> EXERCISE DESCRIPTION
Locate the line containing "All told, the" in the data below. Reproduce it and every following line up to the end, exactly as given.

> TASK MATERIAL
-*-

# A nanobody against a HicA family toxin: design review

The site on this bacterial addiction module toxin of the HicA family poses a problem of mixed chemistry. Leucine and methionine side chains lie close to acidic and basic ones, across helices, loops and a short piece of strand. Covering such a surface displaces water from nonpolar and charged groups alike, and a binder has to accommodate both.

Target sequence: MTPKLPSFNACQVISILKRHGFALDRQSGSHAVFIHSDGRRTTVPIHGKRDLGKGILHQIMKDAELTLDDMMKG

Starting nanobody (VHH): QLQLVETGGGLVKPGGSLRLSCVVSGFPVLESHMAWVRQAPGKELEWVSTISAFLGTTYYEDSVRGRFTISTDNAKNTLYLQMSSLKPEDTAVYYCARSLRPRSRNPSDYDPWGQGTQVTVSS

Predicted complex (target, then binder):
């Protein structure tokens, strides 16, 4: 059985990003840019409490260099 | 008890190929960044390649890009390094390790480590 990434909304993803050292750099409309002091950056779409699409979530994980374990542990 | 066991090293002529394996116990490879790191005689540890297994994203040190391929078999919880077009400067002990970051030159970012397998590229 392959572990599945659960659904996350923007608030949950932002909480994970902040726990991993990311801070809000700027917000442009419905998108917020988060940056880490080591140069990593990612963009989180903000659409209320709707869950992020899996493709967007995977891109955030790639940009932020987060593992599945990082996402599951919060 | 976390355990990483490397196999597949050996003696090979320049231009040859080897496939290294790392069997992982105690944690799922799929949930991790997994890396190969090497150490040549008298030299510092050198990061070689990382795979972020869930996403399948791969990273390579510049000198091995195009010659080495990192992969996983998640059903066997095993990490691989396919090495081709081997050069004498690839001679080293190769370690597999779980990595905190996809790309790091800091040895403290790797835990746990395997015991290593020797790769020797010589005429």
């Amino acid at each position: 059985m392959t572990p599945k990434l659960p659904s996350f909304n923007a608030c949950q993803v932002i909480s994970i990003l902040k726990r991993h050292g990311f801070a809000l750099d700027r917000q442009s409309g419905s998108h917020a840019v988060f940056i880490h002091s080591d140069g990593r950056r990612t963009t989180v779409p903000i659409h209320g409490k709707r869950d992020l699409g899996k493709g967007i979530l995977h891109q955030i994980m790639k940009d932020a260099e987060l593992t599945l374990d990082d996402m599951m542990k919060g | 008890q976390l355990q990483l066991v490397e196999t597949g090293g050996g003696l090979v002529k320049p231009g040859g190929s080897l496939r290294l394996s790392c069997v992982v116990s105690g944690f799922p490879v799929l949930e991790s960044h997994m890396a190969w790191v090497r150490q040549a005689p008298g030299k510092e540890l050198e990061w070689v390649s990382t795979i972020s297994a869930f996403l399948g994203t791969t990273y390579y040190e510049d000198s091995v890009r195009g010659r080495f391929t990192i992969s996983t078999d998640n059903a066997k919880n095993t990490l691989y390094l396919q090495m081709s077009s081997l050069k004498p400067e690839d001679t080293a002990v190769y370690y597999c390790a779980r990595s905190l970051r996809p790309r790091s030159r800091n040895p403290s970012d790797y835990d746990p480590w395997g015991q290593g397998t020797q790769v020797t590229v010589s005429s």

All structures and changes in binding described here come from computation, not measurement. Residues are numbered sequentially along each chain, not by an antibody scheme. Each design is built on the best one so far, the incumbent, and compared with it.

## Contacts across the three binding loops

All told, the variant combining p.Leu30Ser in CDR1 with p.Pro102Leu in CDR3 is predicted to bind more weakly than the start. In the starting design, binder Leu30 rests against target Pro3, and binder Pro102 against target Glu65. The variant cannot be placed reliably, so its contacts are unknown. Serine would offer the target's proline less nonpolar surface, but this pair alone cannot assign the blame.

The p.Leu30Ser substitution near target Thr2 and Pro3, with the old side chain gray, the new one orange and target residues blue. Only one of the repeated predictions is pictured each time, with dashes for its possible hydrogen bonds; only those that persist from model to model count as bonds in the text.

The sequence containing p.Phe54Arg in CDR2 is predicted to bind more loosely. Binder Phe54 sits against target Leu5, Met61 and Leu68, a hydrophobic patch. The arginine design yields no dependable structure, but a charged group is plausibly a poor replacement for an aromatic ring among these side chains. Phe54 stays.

-*-

> RESPONSE TO THIS TASK
All told, the variant combining p.Leu30Ser in CDR1 with p.Pro102Leu in CDR3 is predicted to bind more weakly than the start. In the starting design, binder Leu30 rests against target Pro3, and binder Pro102 against target Glu65. The variant cannot be placed reliably, so its contacts are unknown. Serine would offer the target's proline less nonpolar surface, but this pair alone cannot assign the blame.

The p.Leu30Ser substitution near target Thr2 and Pro3, with the old side chain gray, the new one orange and target residues blue. Only one of the repeated predictions is pictured each time, with dashes for its possible hydrogen bonds; only those that persist from model to model count as bonds in the text.

The sequence containing p.Phe54Arg in CDR2 is predicted to bind more loosely. Binder Phe54 sits against target Leu5, Met61 and Leu68, a hydrophobic patch. The arginine design yields no dependable structure, but a charged group is plausibly a poor replacement for an aromatic ring among these side chains. Phe54 stays.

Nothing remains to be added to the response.